Provided material:
-*-

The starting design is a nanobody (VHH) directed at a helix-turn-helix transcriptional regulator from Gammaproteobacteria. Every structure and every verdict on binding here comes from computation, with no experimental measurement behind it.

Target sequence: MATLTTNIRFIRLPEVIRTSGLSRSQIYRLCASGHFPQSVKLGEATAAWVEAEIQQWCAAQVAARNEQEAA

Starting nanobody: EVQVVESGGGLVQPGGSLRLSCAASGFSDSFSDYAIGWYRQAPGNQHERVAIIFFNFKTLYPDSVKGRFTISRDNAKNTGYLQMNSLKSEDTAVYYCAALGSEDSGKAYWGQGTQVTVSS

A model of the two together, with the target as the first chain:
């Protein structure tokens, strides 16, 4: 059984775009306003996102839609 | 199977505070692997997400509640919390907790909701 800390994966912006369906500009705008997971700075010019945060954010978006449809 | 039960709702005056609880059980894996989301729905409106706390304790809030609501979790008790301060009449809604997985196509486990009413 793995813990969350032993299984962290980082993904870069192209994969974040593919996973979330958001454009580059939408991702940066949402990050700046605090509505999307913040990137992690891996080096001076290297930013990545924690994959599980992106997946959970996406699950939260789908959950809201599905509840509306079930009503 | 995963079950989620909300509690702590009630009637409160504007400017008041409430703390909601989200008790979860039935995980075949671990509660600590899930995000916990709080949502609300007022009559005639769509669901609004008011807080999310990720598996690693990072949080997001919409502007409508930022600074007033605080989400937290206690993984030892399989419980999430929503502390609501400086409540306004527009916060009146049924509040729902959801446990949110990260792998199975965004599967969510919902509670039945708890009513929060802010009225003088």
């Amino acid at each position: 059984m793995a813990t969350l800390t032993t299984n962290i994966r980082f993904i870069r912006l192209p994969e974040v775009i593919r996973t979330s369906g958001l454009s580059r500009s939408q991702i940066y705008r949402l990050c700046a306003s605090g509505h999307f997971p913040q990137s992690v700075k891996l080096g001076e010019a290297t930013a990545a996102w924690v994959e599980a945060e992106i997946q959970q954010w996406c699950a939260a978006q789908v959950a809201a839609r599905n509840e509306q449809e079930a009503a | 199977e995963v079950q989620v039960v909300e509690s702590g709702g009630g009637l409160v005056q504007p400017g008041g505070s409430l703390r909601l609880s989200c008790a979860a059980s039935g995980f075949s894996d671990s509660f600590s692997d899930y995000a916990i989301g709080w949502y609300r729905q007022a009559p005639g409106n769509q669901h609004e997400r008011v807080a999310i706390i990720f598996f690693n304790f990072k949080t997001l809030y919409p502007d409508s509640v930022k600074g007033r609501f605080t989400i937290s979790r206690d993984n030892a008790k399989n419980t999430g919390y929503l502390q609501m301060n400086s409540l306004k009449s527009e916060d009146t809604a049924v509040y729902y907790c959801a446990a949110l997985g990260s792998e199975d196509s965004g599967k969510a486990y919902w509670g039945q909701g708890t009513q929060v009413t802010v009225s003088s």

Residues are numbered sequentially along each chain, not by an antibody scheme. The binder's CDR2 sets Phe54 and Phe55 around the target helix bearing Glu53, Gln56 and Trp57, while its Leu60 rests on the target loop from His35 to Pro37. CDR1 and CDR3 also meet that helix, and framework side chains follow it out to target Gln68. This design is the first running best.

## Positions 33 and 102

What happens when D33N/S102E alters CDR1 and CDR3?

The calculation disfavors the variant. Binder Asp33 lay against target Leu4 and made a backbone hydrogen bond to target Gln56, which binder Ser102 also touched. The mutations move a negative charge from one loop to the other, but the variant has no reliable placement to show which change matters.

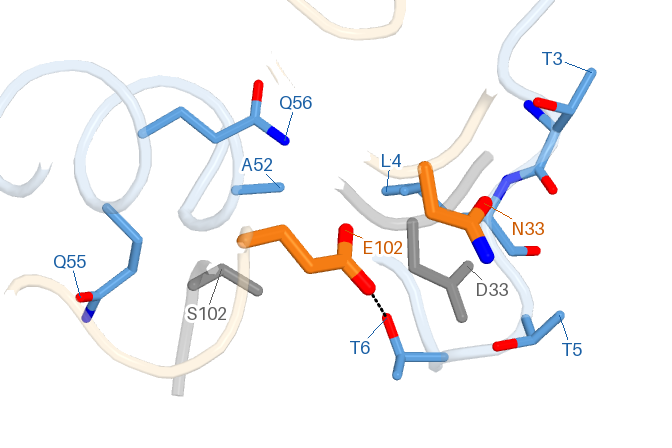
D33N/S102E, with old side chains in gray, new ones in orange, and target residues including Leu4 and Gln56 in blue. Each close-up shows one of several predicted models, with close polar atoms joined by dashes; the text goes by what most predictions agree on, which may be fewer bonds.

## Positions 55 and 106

-*-

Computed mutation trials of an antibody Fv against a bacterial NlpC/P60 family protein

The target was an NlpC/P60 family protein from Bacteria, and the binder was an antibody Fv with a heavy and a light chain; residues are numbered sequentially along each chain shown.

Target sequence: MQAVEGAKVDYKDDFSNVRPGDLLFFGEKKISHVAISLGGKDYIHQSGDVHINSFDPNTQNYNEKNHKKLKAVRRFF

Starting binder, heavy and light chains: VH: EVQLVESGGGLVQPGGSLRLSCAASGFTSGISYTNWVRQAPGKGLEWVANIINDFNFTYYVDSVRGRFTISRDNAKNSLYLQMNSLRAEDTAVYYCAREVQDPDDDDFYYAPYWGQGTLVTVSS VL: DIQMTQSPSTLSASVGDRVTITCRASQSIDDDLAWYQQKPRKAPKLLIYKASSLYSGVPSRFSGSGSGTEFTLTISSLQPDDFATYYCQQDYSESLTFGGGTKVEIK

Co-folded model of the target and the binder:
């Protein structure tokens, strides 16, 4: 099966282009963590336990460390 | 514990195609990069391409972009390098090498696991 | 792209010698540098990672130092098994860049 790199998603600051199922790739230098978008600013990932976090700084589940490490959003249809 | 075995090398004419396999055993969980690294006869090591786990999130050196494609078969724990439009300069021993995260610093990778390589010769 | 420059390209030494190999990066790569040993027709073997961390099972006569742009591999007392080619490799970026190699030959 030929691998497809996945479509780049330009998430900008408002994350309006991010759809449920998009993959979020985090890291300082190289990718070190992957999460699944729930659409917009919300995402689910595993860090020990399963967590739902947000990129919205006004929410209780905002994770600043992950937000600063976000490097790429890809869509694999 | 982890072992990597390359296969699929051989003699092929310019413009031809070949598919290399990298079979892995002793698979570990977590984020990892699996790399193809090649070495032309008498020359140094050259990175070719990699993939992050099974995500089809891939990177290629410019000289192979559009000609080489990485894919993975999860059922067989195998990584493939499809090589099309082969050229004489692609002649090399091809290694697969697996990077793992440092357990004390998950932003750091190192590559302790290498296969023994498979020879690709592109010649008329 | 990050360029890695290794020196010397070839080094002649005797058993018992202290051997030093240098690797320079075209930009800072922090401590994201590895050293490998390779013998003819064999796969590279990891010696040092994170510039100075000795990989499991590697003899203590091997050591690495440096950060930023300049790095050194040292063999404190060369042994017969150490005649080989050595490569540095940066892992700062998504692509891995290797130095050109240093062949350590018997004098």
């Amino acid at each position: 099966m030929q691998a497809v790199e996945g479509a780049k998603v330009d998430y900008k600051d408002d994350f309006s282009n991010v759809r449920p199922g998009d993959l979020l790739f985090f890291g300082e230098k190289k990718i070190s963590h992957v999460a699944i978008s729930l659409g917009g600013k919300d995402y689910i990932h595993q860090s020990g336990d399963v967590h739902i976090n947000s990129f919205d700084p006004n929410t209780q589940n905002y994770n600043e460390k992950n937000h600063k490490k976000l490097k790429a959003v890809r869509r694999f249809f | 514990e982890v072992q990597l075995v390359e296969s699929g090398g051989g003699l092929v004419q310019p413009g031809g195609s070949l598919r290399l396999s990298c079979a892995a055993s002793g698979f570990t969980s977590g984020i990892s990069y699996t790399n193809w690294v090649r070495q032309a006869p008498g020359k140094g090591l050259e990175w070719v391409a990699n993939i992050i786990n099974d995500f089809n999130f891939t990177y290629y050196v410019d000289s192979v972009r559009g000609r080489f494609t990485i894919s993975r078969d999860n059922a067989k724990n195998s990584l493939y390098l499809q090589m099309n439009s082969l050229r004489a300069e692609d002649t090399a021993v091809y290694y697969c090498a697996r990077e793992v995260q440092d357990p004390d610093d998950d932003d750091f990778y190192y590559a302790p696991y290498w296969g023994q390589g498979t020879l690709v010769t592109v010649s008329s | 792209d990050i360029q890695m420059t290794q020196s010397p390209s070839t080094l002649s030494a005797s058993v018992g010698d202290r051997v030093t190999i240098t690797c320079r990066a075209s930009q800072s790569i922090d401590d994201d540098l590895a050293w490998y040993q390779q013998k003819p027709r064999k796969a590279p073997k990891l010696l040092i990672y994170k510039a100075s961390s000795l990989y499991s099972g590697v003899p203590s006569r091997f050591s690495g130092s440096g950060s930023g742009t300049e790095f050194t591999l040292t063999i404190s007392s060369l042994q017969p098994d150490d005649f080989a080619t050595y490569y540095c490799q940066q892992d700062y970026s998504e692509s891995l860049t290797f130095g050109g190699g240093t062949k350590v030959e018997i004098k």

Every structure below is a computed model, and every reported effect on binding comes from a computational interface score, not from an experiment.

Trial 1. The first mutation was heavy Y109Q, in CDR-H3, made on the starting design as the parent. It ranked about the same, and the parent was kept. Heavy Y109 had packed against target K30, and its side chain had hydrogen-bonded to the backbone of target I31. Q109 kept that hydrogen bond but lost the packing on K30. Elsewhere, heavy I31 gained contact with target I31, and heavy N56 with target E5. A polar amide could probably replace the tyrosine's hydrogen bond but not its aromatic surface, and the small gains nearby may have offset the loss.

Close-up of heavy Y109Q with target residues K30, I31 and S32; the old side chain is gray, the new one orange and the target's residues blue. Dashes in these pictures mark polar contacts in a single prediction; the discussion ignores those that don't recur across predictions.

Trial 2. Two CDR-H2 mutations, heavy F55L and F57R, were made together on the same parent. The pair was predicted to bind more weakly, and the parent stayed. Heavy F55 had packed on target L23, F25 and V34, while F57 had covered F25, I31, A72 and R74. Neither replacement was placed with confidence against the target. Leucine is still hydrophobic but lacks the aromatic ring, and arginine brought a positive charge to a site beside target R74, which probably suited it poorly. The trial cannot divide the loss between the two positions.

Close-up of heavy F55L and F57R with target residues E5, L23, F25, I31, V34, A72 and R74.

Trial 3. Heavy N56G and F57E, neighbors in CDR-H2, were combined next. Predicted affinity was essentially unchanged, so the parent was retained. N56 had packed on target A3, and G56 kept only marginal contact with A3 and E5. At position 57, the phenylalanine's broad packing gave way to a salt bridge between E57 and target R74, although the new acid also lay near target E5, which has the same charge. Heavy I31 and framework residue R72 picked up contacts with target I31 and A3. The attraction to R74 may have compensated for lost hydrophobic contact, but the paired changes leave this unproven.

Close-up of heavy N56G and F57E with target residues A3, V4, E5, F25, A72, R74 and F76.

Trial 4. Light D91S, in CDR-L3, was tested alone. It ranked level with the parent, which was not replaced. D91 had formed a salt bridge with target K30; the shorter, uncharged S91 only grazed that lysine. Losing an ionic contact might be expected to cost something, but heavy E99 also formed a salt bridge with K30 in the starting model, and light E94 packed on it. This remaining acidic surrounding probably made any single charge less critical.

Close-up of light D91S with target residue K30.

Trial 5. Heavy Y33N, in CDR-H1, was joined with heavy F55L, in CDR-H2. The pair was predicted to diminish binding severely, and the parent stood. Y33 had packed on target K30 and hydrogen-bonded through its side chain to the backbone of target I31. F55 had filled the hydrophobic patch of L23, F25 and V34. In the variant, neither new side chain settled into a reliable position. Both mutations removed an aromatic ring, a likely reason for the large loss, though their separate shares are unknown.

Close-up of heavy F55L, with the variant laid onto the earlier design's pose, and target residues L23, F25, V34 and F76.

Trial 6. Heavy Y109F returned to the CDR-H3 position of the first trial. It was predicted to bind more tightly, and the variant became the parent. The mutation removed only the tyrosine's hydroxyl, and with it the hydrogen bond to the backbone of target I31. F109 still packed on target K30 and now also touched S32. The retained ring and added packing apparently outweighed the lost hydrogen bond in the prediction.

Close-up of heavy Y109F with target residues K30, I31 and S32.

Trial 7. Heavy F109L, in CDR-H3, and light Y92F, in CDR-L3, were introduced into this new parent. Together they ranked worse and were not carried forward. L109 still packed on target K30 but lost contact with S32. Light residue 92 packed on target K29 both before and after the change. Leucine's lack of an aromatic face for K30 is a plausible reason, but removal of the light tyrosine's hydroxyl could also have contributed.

-*-

Brief: In the entries above, one line contains "Close-up of light" and another contains "Close-up of heavy F55L, with". Reproduce exactly those two lines and the lines between them, nothing else.

Task answer:
Close-up of light D91S with target residue K30.

Trial 5. Heavy Y33N, in CDR-H1, was joined with heavy F55L, in CDR-H2. The pair was predicted to diminish binding severely, and the parent stood. Y33 had packed on target K30 and hydrogen-bonded through its side chain to the backbone of target I31. F55 had filled the hydrophobic patch of L23, F25 and V34. In the variant, neither new side chain settled into a reliable position. Both mutations removed an aromatic ring, a likely reason for the large loss, though their separate shares are unknown.

Close-up of heavy F55L, with the variant laid onto the earlier design's pose, and target residues L23, F25, V34 and F76.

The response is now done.